▶ [Supplied records]
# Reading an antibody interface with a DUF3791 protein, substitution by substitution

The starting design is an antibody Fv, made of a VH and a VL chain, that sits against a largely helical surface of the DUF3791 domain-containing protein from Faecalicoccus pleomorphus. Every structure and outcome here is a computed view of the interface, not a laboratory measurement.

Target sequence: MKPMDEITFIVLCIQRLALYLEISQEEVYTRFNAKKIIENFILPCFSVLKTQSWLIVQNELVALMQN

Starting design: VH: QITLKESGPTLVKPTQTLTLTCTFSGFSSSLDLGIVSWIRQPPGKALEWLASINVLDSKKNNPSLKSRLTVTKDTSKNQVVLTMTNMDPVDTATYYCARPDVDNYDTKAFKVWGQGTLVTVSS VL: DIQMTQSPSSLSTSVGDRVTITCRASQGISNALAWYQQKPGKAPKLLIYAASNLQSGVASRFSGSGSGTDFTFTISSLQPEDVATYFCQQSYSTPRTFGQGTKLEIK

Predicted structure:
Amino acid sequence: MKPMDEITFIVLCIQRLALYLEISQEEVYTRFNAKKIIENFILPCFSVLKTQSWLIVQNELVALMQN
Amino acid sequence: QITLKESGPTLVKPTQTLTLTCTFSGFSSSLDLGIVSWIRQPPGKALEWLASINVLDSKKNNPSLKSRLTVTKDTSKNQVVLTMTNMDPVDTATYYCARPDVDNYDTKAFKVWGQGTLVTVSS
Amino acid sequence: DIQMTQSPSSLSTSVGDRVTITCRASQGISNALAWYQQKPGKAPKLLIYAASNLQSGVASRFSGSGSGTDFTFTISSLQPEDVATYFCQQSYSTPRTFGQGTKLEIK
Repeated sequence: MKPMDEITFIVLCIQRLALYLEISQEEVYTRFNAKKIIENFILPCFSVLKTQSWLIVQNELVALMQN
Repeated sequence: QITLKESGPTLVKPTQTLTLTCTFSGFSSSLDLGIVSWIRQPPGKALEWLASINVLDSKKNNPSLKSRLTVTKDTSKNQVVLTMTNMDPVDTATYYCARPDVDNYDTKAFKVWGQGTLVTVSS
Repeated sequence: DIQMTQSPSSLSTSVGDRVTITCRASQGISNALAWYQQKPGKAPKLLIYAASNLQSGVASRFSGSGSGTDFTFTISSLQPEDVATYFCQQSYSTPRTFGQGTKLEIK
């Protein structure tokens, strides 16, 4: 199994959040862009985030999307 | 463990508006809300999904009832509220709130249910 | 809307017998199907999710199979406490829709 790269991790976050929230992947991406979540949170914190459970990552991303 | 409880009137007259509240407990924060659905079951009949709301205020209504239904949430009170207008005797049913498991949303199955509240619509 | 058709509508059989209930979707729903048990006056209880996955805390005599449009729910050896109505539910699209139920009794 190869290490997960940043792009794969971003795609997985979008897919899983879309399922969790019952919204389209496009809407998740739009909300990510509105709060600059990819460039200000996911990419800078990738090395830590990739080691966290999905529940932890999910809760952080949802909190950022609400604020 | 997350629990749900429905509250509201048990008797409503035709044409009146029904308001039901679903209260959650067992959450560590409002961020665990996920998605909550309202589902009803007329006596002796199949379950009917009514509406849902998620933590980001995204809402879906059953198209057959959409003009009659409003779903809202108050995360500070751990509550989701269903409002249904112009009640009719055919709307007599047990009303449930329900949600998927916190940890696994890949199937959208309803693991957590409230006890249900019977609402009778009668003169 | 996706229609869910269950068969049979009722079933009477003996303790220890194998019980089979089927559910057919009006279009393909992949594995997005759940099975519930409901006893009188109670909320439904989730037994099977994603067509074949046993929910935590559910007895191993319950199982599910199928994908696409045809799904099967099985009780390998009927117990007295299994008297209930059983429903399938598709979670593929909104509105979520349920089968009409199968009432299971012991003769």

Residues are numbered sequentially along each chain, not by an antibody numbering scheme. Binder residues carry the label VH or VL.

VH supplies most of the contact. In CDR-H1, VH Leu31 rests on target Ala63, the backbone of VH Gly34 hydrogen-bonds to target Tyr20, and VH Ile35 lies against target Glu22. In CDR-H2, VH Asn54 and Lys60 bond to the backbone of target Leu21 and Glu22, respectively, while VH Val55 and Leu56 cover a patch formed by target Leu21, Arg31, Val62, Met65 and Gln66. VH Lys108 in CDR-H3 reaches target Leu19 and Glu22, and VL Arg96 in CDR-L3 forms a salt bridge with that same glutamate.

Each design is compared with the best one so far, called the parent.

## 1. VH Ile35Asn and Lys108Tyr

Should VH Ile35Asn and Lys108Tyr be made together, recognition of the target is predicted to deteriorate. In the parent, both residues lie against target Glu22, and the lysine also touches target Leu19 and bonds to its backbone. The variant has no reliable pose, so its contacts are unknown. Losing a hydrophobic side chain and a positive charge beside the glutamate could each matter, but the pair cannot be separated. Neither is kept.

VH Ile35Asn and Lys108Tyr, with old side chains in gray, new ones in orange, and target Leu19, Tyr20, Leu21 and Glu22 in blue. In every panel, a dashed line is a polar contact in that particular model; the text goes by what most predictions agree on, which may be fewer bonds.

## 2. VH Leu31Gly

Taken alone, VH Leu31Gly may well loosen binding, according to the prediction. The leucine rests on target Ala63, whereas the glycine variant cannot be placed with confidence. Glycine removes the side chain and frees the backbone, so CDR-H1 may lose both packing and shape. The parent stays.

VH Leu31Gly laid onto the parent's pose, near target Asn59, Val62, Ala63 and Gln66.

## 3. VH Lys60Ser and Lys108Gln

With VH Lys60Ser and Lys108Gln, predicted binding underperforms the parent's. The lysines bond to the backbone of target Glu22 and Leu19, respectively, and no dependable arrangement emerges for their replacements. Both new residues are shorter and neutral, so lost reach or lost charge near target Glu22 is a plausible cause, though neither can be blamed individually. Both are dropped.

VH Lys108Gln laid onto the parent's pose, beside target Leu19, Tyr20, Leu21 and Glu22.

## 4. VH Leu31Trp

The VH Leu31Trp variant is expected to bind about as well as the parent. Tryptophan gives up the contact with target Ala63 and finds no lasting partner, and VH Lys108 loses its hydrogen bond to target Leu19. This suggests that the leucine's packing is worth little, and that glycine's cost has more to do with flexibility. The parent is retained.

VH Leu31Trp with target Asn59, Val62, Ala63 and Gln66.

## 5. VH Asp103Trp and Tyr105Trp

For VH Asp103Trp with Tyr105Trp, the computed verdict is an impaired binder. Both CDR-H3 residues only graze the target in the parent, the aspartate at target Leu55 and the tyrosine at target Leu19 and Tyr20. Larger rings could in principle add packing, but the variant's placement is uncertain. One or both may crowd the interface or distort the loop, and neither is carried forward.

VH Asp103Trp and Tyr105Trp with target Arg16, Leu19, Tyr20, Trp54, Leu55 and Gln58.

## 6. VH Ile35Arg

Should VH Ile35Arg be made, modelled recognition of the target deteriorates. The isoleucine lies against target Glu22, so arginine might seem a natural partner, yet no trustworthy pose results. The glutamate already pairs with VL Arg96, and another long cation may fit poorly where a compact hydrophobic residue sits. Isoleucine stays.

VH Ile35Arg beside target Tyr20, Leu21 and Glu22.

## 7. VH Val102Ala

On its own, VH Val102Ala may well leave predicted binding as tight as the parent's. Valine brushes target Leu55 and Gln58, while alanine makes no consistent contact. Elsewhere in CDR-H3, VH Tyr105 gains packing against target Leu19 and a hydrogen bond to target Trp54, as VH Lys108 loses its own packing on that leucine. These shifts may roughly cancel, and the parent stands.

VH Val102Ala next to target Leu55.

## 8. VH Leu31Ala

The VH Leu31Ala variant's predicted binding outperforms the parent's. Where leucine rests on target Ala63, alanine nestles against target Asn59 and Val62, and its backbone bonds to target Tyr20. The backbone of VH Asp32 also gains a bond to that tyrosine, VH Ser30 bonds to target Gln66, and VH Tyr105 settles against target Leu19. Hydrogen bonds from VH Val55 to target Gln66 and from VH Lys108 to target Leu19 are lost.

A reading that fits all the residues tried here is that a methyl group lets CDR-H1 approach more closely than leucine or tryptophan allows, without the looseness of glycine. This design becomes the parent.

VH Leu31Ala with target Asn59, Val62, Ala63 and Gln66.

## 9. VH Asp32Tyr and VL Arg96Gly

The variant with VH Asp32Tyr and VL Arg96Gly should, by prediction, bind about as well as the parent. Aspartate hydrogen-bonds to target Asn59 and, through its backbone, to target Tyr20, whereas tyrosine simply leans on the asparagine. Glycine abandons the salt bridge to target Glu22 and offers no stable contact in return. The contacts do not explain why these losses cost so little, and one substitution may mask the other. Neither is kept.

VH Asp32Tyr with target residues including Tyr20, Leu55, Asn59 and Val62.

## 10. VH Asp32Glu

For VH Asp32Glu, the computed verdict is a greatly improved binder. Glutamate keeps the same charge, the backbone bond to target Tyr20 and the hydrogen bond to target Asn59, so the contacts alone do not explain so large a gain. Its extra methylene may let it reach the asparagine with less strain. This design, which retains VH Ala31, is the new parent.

▶ [Task]
From the records above, quote only the lines running from the line with "Taken alone, VH" to the line with "VH Lys108Gln laid", both lines included.

▶ [Response]
Taken alone, VH Leu31Gly may well loosen binding, according to the prediction. The leucine rests on target Ala63, whereas the glycine variant cannot be placed with confidence. Glycine removes the side chain and frees the backbone, so CDR-H1 may lose both packing and shape. The parent stays.

VH Leu31Gly laid onto the parent's pose, near target Asn59, Val62, Ala63 and Gln66.

## 3. VH Lys60Ser and Lys108Gln

With VH Lys60Ser and Lys108Gln, predicted binding underperforms the parent's. The lysines bond to the backbone of target Glu22 and Leu19, respectively, and no dependable arrangement emerges for their replacements. Both new residues are shorter and neutral, so lost reach or lost charge near target Glu22 is a plausible cause, though neither can be blamed individually. Both are dropped.

VH Lys108Gln laid onto the parent's pose, beside target Leu19, Tyr20, Leu21 and Glu22.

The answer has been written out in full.